RAW DATA below:

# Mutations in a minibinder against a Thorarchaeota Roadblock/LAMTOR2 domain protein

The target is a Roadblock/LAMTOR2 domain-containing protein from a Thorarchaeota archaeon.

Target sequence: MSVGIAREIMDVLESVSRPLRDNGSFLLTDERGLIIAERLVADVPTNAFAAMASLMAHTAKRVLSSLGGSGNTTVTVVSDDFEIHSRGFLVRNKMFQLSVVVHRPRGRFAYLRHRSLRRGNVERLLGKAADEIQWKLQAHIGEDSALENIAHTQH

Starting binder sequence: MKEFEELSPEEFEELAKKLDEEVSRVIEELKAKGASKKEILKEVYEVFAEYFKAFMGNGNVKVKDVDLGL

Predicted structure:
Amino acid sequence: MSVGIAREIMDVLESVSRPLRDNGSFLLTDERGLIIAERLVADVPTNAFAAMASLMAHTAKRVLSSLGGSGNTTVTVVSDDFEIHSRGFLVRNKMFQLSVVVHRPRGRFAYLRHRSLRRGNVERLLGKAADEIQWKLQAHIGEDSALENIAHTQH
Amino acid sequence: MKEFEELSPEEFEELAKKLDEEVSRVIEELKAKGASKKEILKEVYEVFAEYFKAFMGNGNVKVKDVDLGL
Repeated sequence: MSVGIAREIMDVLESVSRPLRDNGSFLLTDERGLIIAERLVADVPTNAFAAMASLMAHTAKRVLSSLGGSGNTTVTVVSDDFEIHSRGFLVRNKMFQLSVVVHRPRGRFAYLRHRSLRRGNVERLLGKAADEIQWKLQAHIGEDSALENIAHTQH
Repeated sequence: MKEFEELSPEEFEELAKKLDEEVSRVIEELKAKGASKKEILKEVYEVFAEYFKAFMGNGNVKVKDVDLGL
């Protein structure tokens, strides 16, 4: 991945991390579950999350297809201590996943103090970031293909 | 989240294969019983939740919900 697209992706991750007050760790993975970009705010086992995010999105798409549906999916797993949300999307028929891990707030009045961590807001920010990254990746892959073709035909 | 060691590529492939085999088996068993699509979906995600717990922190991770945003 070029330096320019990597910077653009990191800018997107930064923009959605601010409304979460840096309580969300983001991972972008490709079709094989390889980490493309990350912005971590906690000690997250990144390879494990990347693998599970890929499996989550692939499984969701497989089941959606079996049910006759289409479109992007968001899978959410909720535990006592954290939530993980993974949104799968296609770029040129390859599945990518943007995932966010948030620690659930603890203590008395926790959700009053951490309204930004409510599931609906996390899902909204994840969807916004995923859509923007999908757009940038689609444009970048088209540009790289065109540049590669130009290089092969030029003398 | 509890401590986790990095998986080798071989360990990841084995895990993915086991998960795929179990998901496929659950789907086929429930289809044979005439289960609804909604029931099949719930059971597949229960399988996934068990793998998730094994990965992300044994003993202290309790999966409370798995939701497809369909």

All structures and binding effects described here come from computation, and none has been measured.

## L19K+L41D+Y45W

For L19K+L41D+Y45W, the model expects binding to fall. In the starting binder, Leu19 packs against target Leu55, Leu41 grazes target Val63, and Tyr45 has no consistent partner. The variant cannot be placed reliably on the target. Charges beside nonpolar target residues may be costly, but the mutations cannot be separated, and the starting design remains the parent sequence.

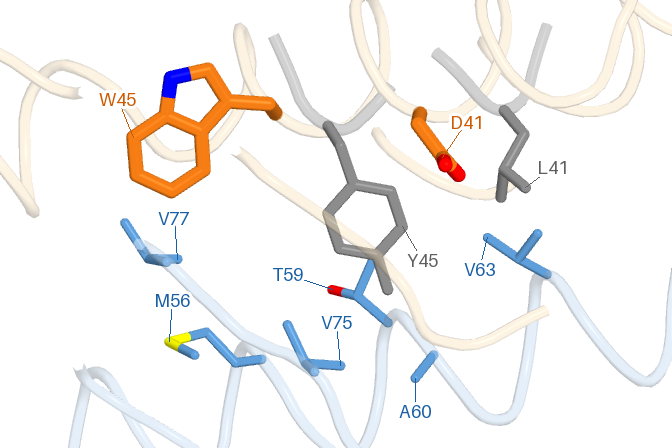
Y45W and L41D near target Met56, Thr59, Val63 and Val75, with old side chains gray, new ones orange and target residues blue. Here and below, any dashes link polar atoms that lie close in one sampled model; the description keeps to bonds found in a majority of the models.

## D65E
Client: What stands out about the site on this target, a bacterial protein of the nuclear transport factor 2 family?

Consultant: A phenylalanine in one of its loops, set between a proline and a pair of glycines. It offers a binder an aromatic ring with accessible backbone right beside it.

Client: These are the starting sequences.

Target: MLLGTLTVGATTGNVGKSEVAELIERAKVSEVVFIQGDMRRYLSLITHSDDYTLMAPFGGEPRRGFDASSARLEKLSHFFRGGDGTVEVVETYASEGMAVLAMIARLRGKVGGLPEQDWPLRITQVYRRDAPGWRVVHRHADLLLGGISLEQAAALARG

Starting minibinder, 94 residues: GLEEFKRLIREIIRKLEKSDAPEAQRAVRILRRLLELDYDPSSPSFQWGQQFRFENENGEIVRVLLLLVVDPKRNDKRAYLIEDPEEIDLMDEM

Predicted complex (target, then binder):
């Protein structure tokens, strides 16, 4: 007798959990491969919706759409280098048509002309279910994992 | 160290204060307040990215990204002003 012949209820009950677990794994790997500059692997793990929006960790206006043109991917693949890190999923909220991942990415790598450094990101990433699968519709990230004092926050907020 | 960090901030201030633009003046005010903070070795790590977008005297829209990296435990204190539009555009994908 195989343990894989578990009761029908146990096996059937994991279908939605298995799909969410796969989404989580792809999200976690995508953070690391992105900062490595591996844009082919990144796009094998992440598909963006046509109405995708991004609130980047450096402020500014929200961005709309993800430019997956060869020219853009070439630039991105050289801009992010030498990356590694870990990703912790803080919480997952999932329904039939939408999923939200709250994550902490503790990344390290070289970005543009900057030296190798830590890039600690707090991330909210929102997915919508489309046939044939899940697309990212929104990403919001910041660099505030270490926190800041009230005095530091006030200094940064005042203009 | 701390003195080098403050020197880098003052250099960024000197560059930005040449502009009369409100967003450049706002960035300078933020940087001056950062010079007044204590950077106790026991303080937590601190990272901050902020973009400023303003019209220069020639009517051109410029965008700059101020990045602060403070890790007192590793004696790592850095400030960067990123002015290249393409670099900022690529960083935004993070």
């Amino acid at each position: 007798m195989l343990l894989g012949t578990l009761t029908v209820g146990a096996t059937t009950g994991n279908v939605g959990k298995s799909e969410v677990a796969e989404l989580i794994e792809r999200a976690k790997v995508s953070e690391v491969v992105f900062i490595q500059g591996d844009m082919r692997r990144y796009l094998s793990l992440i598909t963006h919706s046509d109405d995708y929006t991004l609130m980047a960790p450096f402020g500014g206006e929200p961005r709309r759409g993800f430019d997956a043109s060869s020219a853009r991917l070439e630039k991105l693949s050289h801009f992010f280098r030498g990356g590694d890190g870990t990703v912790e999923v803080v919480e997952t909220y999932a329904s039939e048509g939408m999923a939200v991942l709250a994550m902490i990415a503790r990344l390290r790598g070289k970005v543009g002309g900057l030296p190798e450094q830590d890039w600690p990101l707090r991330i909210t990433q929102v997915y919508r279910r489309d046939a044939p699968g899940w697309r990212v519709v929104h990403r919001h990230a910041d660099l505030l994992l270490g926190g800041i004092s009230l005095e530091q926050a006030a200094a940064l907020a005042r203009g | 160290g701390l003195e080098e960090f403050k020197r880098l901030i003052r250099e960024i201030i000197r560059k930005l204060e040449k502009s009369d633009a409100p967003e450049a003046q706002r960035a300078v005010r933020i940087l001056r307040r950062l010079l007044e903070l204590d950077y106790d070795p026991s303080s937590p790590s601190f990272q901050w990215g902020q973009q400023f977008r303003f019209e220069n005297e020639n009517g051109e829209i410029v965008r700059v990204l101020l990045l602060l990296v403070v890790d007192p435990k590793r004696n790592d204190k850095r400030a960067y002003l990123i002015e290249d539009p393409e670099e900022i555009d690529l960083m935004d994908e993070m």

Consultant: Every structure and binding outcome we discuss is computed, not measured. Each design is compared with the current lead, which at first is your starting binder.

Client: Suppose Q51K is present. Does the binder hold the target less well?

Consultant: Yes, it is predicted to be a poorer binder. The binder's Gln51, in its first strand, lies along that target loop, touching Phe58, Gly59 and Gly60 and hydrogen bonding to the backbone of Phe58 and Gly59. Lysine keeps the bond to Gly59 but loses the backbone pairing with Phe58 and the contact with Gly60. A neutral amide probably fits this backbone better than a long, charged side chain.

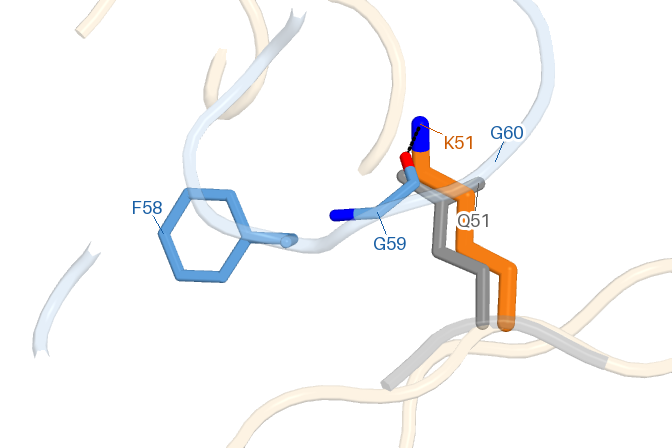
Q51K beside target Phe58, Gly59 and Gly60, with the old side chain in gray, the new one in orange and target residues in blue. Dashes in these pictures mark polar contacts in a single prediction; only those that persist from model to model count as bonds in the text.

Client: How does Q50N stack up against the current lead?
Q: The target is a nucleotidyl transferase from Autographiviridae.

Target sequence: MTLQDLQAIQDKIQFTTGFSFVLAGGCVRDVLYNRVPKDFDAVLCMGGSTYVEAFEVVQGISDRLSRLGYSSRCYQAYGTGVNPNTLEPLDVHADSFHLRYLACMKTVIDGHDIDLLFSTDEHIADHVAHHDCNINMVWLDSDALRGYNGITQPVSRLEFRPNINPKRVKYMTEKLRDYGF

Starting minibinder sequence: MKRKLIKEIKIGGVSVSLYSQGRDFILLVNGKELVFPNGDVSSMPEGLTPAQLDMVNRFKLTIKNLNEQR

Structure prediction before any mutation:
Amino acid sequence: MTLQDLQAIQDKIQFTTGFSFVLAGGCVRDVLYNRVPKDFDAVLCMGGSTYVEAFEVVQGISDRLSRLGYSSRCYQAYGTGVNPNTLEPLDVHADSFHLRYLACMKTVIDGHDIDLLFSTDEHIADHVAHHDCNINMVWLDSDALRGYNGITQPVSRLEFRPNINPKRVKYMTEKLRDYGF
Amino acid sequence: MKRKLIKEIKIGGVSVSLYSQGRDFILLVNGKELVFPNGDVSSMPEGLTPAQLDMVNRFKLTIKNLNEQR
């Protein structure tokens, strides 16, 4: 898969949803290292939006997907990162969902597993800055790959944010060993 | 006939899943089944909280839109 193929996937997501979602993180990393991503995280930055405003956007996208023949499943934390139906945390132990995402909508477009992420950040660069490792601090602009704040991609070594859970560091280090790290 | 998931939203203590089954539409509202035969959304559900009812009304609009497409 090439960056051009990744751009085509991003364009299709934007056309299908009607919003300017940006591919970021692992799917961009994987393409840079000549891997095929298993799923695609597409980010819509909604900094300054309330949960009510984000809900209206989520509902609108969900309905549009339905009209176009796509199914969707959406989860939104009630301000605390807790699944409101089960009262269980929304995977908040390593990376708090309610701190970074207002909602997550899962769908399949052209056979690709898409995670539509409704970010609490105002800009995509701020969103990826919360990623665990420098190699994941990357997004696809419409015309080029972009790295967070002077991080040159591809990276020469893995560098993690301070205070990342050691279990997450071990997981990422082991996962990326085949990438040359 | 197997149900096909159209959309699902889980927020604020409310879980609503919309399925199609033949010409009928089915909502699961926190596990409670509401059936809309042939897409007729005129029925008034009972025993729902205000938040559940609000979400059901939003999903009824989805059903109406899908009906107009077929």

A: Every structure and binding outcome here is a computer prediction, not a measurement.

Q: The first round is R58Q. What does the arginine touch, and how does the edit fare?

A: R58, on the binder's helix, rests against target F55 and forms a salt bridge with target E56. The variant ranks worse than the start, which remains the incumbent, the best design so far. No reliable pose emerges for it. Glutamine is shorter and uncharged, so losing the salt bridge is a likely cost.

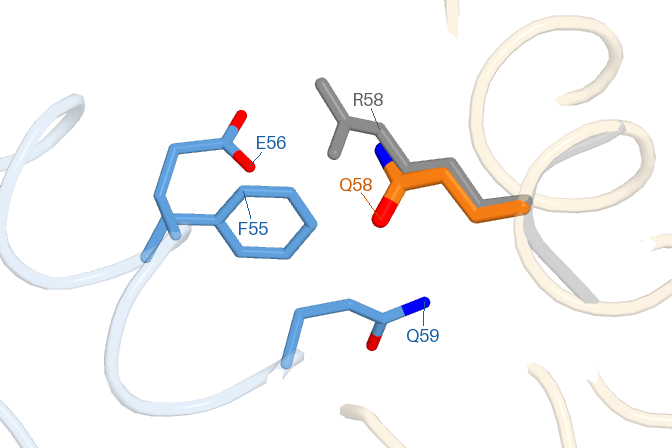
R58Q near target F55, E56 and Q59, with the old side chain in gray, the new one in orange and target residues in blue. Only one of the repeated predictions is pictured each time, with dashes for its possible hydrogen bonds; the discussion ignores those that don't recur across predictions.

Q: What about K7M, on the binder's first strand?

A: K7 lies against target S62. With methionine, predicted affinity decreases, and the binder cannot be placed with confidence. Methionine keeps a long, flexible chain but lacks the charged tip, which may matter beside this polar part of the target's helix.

End of RAW DATA.

TASK TO CARRY OUT:
Repeat nothing but the lines from the one containing "Q: The first" through the end of the entries, exactly, and skip the pictures.

OUTPUT OF THE TASK:
Q: The first round is R58Q. What does the arginine touch, and how does the edit fare?

A: R58, on the binder's helix, rests against target F55 and forms a salt bridge with target E56. The variant ranks worse than the start, which remains the incumbent, the best design so far. No reliable pose emerges for it. Glutamine is shorter and uncharged, so losing the salt bridge is a likely cost.

R58Q near target F55, E56 and Q59, with the old side chain in gray, the new one in orange and target residues in blue. Only one of the repeated predictions is pictured each time, with dashes for its possible hydrogen bonds; the discussion ignores those that don't recur across predictions.

Q: What about K7M, on the binder's first strand?

A: K7 lies against target S62. With methionine, predicted affinity decreases, and the binder cannot be placed with confidence. Methionine keeps a long, flexible chain but lacks the charged tip, which may matter beside this polar part of the target's helix.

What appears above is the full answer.